In the statement to the House Government Reform and Oversight subcommittee on economic growth, job creation and regulatory affairs, CUNA President/CEO Bill Cheney emphasized that the multitude of new regulations are generating a "crisis of creeping complexity," where credit unions are forced to hire specialized employees just to ensure compliance with the new requirements and reports.
Because credit unions are owned by their members, the costs a credit union bears to meet the multitude of wide-ranging regulatory training and compliance responsibilities are ultimately paid by their members.
CUNA stressed that small credit unions are feeling the most impact and reiterated that once a new rule is implemented, credit unions must assess the rule and re-evaluate how it impacts their business. "This takes both time and money which small credit unions don't have," CUNA warned.
CUNA urged the subcommittee to work closely with the Consumer Financial Protection Bureau (CFPB) on its remittance proposal, specifically regarding the restriction on the amount of annual transfers.
CUNA noted there have been no examples of abuses regarding remittance services that credit unions provide.
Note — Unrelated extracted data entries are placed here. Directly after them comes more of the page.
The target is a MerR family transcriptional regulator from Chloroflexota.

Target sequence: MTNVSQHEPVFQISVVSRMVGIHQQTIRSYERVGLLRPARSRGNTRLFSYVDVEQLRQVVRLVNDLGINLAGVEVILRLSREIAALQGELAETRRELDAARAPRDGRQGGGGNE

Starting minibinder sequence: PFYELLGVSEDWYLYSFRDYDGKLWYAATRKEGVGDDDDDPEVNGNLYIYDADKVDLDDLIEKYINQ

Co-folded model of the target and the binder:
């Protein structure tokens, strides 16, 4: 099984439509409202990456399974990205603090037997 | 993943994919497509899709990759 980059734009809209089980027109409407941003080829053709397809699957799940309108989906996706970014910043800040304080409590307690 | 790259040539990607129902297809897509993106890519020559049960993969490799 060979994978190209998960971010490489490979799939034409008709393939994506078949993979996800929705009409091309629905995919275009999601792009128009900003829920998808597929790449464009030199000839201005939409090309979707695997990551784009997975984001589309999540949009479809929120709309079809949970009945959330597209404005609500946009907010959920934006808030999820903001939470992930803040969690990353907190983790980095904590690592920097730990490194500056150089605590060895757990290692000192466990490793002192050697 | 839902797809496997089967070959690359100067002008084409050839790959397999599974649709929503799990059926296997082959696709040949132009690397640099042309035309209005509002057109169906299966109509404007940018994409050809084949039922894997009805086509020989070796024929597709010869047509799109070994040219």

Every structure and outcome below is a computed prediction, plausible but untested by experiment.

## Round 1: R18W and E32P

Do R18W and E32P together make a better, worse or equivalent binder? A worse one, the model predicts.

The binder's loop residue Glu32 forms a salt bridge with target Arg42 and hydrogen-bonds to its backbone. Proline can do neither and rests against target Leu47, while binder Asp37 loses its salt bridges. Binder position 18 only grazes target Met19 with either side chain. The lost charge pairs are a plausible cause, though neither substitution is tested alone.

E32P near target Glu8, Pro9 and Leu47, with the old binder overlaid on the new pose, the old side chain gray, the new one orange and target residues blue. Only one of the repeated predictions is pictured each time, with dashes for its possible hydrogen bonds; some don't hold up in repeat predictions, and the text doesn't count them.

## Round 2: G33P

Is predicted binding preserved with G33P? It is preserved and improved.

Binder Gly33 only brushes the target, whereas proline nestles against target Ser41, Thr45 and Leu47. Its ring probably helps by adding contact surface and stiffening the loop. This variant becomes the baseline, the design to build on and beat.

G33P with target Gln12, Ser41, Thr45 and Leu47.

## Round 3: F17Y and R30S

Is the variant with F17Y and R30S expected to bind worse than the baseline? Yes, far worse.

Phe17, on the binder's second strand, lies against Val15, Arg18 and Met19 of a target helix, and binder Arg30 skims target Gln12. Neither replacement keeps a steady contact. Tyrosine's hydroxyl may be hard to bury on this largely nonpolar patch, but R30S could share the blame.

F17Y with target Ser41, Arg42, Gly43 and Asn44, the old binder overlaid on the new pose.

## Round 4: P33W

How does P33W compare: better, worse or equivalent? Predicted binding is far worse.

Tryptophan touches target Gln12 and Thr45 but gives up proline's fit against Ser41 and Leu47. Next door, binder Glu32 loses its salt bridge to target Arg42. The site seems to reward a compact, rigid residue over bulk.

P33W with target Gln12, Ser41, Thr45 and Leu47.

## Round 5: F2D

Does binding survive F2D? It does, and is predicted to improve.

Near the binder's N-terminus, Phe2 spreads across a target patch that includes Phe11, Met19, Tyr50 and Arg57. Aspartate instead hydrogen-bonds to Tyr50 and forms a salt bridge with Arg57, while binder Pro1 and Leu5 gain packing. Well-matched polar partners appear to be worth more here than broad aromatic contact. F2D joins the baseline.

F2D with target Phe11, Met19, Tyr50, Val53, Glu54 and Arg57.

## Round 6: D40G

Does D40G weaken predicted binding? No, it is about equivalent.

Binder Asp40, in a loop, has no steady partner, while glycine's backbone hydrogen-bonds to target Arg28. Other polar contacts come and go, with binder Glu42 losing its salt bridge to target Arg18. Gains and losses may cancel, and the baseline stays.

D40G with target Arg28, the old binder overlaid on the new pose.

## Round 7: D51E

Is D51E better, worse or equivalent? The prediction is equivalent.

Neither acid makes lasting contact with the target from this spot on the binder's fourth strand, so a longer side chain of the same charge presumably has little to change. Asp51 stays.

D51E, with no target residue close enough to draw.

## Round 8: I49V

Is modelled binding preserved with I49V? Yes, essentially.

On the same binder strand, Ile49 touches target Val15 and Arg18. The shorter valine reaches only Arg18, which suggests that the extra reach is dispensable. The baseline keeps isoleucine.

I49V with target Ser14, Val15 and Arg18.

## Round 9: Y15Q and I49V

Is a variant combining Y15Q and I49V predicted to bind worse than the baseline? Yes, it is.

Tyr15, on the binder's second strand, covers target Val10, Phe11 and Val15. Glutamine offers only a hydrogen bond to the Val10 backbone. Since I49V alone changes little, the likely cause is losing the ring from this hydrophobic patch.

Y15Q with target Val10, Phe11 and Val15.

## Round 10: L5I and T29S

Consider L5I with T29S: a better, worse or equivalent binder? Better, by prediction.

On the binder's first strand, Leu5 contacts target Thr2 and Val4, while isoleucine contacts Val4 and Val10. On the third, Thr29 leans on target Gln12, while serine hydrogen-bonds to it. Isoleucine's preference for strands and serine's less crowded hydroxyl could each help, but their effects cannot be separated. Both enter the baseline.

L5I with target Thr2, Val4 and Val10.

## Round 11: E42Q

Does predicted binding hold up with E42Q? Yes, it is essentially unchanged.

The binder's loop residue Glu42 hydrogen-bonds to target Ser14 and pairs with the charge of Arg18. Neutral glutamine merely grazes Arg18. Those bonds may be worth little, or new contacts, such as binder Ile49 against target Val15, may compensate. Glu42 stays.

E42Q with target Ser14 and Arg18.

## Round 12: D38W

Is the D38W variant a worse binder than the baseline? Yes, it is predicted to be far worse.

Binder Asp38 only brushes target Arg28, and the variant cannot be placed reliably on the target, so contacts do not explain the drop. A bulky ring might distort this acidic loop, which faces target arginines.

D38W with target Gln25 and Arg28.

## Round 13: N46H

Unfortunately, the group has said, a number of credit unions are considering exiting the service as a result of the requirements for new disclosures regarding exchange rates, fees, taxes, the date money will be received, and more.
The CUNA statement also addressed how credit unions welcomed the changes made to the qualified mortgage rule but are still weary of how it will impact them directly.
CUNA encouraged the subcommittee to continue to exercise its critical oversight and closely scrutinize the proposals coming from the CFPB, the National Credit Union Administration and other agencies to ensure the impact on credit unions is minimal.